## EXERCISE INSTRUCTIONS:
Only one portion of the data is to be written out: from the line bearing "Y100->F beside target Y59, Q78 and I82." through the line bearing "Trial 4. Binder". Write it exactly as it appears.

(Source records)
====

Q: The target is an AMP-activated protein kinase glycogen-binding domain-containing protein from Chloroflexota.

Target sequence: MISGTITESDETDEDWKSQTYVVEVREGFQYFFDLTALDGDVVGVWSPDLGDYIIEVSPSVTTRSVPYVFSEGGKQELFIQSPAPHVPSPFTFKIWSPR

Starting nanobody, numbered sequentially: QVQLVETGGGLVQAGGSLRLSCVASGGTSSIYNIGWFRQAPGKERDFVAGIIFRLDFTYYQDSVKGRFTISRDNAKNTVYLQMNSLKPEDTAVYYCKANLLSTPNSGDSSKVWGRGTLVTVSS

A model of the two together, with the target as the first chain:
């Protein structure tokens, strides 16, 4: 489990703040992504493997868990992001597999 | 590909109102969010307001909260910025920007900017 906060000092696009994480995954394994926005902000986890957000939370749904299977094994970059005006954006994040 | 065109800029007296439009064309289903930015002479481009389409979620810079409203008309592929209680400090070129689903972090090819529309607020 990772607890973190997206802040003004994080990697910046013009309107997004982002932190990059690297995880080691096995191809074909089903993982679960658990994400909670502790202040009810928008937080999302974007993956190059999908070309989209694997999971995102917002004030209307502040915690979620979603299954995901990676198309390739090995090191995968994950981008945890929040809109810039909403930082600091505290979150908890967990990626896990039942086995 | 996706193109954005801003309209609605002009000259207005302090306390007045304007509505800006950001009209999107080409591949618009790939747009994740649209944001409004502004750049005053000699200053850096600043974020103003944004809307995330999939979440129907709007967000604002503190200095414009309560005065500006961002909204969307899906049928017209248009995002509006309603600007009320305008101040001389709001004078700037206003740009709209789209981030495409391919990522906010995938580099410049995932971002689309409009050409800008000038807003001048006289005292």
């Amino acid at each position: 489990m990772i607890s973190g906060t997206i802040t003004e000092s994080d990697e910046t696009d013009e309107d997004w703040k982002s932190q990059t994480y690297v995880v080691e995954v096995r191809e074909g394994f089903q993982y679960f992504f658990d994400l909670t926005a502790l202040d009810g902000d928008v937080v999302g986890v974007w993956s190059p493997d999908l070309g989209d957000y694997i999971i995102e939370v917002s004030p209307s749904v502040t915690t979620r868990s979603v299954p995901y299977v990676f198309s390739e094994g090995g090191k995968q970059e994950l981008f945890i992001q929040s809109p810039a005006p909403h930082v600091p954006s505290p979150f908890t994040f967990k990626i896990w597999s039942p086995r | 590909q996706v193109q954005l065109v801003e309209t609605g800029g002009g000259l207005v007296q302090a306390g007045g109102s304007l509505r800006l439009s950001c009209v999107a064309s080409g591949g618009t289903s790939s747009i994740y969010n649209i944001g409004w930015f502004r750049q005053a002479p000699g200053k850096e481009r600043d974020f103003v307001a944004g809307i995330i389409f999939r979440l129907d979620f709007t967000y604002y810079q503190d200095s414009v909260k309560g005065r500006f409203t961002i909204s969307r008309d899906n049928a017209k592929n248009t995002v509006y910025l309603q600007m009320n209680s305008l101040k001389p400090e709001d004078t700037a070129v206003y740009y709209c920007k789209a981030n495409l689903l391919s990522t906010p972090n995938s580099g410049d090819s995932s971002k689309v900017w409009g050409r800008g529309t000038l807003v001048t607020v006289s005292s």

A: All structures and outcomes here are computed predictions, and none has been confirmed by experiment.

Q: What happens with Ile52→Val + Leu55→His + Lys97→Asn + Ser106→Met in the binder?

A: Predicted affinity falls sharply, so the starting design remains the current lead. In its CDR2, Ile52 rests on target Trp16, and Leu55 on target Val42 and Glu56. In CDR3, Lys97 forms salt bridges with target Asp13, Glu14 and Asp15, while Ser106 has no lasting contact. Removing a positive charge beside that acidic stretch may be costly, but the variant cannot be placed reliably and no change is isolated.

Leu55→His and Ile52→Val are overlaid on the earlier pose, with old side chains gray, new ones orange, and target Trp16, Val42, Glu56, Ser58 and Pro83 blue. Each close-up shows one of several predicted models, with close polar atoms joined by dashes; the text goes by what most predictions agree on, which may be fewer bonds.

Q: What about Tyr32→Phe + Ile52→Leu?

====

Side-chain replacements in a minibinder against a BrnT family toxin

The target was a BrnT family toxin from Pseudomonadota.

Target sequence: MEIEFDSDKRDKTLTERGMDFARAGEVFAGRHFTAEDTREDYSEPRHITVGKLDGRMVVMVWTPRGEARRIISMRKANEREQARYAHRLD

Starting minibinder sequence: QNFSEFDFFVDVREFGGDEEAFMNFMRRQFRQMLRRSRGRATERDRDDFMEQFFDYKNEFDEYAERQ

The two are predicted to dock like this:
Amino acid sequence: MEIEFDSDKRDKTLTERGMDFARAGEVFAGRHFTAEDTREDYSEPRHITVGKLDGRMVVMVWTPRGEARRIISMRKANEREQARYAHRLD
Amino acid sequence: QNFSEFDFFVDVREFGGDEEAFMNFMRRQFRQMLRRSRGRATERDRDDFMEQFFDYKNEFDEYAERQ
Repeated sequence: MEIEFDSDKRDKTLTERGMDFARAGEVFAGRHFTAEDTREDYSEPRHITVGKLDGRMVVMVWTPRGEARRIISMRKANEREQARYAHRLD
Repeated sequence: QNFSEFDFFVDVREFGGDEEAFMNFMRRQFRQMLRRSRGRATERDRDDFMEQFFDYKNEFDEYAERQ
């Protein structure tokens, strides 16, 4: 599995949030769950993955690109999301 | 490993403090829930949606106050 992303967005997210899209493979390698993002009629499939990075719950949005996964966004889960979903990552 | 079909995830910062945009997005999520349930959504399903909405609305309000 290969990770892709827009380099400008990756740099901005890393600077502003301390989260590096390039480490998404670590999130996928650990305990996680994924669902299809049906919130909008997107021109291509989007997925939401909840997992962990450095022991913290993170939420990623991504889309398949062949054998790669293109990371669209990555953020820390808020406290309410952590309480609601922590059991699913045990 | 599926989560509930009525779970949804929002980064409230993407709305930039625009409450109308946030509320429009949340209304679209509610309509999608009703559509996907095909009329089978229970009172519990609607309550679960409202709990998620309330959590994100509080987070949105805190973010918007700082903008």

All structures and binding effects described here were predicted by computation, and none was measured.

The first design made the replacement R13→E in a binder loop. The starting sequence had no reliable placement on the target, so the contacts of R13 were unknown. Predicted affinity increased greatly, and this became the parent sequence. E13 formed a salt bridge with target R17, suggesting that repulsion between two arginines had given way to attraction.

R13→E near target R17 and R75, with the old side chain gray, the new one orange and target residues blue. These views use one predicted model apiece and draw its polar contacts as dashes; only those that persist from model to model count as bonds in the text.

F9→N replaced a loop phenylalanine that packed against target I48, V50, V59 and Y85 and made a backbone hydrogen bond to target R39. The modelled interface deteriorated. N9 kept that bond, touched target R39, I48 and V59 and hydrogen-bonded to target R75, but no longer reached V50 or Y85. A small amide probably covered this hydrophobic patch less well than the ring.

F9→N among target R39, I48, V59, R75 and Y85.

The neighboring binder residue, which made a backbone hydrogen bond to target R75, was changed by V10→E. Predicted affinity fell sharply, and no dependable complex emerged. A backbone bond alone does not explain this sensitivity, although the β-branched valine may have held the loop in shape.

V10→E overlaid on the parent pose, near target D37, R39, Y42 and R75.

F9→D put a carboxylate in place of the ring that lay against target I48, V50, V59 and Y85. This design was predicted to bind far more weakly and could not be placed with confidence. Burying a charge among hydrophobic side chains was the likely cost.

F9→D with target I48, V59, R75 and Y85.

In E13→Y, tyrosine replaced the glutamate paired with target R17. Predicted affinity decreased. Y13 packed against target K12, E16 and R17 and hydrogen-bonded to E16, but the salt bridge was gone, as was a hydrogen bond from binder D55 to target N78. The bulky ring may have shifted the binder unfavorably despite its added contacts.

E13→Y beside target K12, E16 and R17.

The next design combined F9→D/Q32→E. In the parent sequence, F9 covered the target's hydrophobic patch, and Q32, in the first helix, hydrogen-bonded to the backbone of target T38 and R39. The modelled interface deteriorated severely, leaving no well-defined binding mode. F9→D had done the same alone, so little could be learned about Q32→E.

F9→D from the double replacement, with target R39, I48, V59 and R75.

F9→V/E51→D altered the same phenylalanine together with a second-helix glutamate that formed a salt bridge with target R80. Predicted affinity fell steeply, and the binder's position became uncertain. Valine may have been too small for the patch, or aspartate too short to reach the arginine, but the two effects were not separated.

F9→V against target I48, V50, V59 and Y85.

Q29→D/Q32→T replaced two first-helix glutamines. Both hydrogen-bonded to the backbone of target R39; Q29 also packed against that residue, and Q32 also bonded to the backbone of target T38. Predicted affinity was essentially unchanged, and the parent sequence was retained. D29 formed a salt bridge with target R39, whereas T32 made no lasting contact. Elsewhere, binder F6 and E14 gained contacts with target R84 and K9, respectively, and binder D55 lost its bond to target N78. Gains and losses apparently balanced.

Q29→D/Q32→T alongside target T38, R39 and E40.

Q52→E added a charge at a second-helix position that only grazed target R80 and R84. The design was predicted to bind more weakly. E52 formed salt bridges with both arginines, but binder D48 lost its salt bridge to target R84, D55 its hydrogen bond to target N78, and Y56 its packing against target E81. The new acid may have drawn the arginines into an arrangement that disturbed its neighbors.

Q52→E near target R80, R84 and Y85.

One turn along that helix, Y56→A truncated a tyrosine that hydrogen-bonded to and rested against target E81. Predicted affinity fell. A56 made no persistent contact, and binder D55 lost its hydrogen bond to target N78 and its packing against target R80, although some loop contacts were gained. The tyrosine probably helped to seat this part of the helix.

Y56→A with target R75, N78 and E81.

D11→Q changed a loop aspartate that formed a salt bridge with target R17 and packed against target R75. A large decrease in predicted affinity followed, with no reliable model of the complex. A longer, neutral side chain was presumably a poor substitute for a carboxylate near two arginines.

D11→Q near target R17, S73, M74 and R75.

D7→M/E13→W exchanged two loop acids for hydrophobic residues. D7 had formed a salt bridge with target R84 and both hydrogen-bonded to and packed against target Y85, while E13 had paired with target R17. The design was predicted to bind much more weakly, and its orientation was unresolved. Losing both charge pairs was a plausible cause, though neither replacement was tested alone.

====

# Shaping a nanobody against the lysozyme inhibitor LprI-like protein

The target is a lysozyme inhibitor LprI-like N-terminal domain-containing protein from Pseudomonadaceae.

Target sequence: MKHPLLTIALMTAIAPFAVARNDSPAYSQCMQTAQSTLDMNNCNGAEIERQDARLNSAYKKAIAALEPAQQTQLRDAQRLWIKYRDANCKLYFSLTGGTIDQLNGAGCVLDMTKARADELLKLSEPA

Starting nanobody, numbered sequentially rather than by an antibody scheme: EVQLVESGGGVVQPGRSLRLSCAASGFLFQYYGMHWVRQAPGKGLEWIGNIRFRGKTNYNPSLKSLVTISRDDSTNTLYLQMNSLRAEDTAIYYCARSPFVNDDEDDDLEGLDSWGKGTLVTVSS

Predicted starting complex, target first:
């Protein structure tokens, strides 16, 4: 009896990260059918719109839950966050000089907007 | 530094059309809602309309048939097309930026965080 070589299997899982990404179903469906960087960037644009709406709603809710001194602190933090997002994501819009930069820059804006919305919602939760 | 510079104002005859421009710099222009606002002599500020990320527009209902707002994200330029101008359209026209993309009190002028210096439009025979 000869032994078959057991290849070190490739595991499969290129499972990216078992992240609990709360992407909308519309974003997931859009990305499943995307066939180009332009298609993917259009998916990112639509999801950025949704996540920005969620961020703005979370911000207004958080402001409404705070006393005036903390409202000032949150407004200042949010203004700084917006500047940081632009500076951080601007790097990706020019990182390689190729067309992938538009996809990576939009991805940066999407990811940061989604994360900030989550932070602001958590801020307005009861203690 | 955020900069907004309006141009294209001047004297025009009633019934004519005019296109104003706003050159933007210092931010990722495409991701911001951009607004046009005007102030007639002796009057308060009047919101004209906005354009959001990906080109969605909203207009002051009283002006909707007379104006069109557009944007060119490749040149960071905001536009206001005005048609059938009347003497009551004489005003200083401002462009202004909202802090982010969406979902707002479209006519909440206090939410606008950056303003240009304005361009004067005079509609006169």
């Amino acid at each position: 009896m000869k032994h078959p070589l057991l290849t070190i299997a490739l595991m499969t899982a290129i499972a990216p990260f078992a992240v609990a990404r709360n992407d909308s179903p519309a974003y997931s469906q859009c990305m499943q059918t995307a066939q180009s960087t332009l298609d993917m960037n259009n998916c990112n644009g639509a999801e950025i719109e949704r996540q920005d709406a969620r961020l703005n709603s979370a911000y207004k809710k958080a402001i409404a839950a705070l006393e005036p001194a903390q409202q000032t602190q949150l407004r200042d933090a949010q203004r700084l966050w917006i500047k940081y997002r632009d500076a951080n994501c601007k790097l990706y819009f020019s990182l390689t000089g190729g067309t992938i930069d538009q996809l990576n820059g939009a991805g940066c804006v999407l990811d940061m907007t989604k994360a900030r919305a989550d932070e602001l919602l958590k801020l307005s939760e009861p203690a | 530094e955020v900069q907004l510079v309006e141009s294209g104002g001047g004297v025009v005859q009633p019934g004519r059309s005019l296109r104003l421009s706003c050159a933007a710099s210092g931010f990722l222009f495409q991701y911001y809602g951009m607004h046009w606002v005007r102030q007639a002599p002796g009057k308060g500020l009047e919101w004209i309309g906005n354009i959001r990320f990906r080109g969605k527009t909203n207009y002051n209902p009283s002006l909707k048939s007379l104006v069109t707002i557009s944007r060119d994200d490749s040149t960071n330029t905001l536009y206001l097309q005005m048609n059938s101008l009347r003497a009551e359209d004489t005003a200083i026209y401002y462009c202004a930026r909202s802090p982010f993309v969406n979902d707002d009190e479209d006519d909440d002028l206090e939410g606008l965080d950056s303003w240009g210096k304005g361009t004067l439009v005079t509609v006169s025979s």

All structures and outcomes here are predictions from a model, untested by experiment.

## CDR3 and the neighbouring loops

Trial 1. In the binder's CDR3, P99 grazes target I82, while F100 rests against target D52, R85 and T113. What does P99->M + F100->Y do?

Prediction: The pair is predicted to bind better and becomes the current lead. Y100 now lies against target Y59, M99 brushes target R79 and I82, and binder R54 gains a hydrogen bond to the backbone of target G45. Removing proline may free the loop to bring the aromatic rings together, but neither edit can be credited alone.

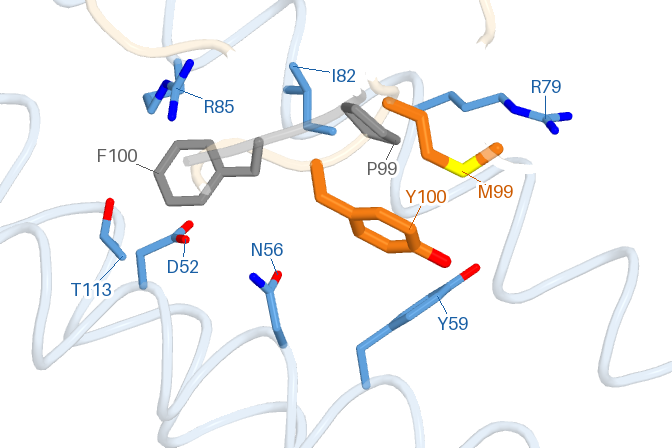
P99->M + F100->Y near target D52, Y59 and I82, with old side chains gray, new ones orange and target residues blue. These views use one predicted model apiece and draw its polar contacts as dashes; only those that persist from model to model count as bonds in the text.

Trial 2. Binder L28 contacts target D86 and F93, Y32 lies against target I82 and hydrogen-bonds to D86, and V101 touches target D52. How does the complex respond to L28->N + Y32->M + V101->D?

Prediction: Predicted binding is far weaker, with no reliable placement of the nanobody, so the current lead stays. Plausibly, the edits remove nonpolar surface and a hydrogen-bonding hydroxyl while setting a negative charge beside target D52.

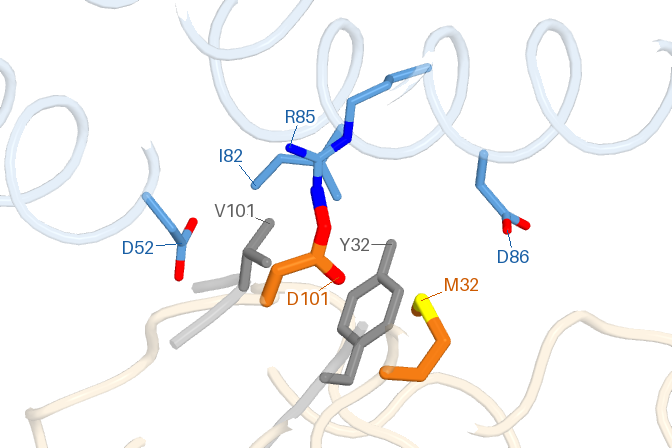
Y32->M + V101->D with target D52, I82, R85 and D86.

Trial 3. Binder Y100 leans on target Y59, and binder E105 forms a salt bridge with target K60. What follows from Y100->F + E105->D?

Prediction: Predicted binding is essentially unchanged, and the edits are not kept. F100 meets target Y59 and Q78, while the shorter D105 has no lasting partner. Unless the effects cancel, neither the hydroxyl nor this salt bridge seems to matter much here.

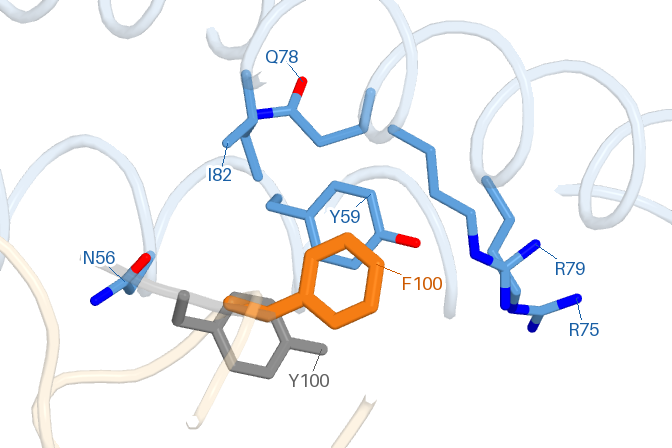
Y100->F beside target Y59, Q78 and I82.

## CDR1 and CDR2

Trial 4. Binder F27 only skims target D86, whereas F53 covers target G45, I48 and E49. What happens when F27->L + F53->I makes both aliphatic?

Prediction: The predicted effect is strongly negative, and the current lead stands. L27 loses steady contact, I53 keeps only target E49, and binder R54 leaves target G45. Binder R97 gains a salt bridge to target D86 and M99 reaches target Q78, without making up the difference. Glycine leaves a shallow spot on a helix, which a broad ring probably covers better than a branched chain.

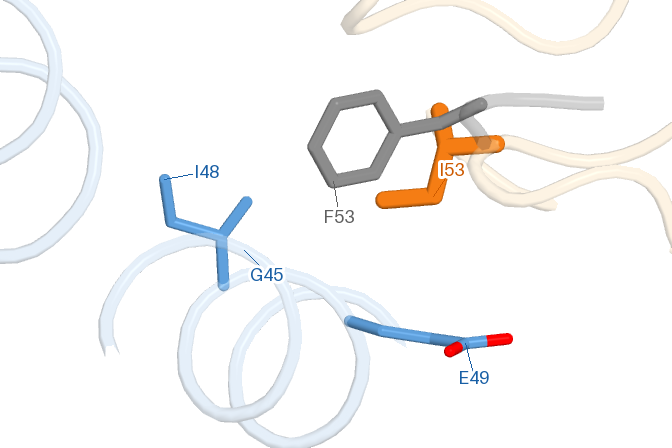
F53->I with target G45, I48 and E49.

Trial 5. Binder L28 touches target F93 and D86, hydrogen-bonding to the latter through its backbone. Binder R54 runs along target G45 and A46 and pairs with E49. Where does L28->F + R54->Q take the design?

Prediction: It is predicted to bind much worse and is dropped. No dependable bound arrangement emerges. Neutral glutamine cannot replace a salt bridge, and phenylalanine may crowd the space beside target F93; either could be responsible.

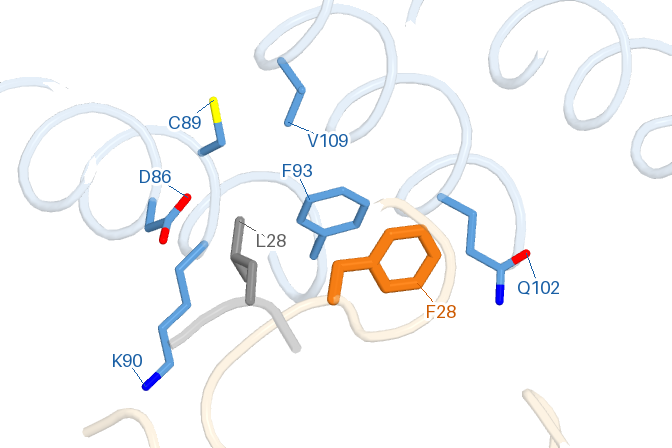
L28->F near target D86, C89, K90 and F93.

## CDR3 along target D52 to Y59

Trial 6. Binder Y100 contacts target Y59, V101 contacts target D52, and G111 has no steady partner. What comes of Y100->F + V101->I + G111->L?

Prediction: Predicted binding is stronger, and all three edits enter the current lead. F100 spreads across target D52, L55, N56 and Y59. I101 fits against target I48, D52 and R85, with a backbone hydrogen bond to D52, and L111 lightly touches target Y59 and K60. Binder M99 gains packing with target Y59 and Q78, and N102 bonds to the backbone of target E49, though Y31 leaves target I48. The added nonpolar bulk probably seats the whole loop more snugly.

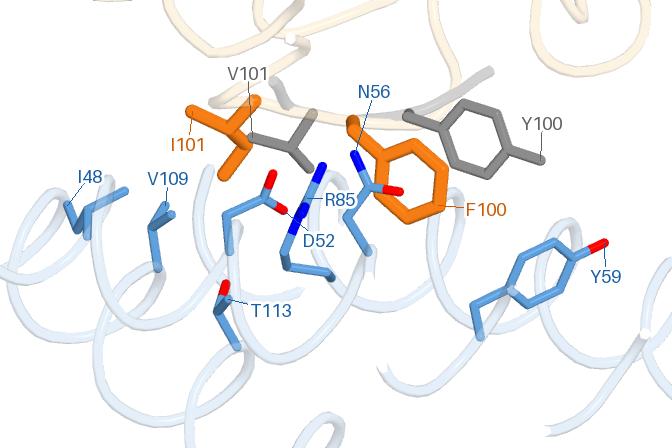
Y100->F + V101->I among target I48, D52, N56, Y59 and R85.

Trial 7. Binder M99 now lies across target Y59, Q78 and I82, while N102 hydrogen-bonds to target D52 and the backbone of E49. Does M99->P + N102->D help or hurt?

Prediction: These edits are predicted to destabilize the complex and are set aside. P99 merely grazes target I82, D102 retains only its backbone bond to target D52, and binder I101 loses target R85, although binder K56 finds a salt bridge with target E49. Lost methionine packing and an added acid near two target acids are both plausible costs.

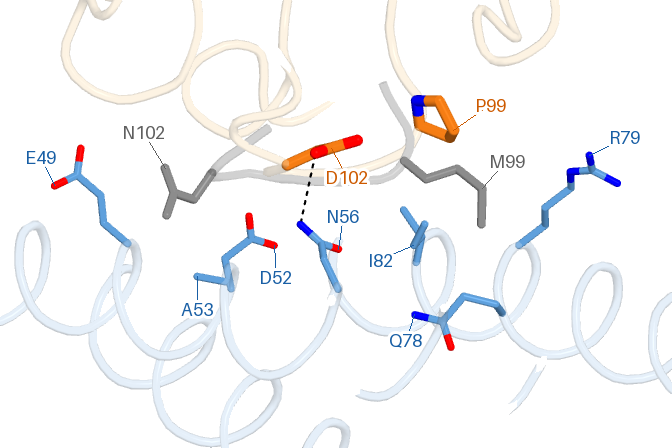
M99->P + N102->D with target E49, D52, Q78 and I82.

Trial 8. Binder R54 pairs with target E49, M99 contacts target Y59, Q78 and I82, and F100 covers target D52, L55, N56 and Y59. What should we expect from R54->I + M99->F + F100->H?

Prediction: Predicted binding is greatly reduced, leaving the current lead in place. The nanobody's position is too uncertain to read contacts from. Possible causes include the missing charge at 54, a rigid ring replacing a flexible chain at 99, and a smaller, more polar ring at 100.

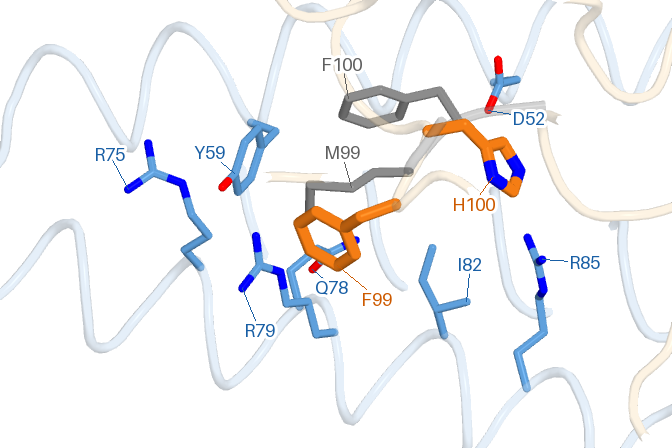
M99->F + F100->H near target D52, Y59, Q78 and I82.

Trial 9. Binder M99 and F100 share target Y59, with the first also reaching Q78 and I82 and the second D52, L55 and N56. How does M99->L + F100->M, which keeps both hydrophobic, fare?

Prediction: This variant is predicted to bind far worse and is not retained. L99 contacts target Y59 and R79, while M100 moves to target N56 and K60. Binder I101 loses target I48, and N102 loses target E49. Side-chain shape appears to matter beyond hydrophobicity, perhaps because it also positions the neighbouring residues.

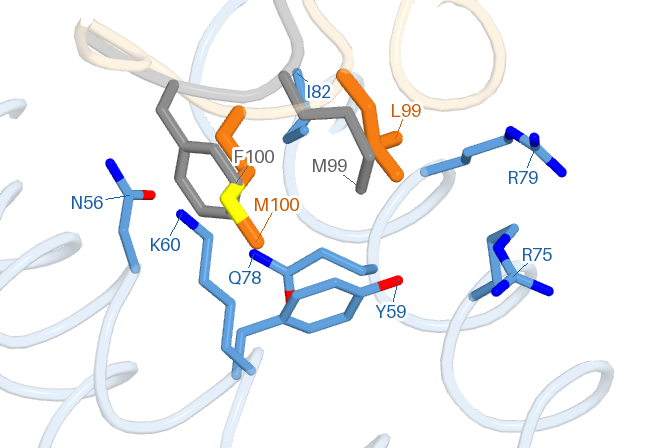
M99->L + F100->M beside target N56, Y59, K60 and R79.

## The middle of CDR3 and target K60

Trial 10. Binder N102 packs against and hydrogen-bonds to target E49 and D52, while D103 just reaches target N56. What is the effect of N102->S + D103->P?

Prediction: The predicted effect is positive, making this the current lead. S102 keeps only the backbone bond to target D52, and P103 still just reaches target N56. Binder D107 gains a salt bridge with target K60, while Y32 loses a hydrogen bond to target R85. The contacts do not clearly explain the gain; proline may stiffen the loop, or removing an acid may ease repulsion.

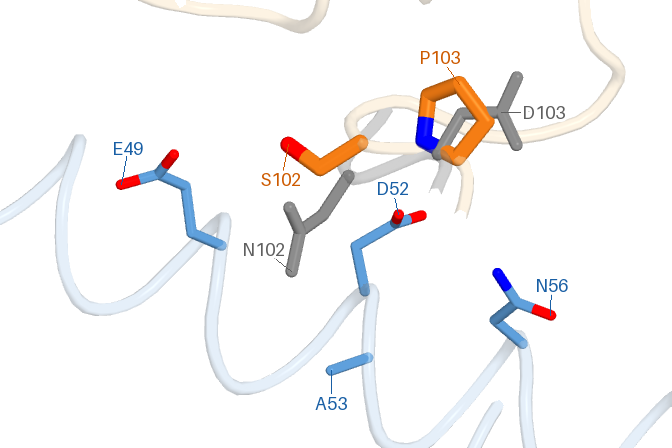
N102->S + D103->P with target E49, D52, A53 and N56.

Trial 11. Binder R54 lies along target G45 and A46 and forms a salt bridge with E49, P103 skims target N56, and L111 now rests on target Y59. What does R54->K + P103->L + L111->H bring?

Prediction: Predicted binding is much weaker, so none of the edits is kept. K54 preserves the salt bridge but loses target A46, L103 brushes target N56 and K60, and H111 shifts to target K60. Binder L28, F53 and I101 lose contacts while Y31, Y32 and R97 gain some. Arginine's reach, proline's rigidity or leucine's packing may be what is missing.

====

## ANSWER SPACE:
Y100->F beside target Y59, Q78 and I82.

## CDR1 and CDR2

Trial 4. Binder F27 only skims target D86, whereas F53 covers target G45, I48 and E49. What happens when F27->L + F53->I makes both aliphatic?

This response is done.